(THE INPUT Opens)
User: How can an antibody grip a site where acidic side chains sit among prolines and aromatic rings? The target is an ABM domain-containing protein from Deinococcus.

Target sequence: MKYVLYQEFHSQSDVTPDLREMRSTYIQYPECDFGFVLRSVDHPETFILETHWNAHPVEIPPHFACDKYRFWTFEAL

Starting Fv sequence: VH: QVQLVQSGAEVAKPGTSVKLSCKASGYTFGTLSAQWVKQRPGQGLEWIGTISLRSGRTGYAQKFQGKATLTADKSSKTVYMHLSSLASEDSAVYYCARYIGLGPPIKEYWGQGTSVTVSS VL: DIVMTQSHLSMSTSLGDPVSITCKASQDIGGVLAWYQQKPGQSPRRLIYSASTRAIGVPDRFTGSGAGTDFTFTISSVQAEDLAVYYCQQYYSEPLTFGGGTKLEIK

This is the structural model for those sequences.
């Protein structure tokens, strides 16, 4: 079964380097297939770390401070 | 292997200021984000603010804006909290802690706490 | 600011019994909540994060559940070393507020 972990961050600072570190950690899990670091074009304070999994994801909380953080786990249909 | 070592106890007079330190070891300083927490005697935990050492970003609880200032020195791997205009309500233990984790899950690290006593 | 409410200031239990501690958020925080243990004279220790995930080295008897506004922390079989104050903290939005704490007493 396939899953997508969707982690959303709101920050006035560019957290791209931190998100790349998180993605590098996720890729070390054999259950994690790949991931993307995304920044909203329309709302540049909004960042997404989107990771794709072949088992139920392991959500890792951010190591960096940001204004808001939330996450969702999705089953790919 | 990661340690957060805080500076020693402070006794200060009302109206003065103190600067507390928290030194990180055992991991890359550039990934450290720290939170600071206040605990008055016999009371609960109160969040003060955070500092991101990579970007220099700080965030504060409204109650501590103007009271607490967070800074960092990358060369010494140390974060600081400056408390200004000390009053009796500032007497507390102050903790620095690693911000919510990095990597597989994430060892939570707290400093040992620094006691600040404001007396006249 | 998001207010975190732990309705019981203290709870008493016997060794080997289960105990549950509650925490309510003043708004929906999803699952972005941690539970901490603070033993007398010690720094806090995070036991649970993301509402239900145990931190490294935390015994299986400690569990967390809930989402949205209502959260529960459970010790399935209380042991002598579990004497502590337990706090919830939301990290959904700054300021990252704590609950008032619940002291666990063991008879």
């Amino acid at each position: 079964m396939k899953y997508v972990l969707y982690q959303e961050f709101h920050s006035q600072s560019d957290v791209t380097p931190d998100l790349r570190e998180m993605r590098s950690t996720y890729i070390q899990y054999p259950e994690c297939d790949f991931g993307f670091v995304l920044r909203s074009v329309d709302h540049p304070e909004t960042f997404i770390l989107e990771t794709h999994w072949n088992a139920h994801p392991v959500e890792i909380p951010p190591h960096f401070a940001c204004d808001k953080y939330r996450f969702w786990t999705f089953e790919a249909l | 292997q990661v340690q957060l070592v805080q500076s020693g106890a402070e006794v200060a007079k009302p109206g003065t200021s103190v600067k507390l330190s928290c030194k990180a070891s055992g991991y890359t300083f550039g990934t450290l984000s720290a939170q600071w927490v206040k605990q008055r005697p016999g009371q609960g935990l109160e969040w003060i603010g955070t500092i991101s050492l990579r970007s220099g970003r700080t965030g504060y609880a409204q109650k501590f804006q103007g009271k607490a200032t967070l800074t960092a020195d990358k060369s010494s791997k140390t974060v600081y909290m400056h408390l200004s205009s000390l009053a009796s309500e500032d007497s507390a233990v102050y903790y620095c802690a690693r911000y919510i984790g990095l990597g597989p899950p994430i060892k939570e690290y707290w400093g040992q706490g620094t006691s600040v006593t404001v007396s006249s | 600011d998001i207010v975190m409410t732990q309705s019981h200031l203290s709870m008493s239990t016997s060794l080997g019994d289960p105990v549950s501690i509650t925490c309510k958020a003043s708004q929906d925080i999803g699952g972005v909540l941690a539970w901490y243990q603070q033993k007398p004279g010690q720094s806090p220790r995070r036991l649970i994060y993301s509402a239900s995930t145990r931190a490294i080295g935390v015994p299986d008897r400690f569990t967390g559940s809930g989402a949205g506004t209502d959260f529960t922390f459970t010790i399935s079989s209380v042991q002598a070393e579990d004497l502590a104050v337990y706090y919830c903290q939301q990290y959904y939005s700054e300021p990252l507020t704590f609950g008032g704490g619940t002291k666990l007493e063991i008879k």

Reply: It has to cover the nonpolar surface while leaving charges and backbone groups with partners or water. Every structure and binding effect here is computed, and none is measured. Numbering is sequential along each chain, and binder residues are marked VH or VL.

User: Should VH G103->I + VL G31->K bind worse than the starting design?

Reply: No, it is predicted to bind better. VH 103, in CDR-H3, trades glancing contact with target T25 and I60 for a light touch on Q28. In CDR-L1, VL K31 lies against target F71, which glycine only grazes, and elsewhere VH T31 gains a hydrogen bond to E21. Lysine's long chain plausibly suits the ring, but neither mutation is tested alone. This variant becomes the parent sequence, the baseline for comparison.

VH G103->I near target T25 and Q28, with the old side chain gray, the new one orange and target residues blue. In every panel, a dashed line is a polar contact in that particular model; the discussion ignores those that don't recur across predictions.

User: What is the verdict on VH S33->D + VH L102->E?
(THE INPUT Closes)
**TASK GOAL:** From the first line of the records above to the line that contains "This is the", quote each line exactly.

**THE COMPLETED TASK:**
User: How can an antibody grip a site where acidic side chains sit among prolines and aromatic rings? The target is an ABM domain-containing protein from Deinococcus.

Target sequence: MKYVLYQEFHSQSDVTPDLREMRSTYIQYPECDFGFVLRSVDHPETFILETHWNAHPVEIPPHFACDKYRFWTFEAL

Starting Fv sequence: VH: QVQLVQSGAEVAKPGTSVKLSCKASGYTFGTLSAQWVKQRPGQGLEWIGTISLRSGRTGYAQKFQGKATLTADKSSKTVYMHLSSLASEDSAVYYCARYIGLGPPIKEYWGQGTSVTVSS VL: DIVMTQSHLSMSTSLGDPVSITCKASQDIGGVLAWYQQKPGQSPRRLIYSASTRAIGVPDRFTGSGAGTDFTFTISSVQAEDLAVYYCQQYYSEPLTFGGGTKLEIK

This is the structural model for those sequences.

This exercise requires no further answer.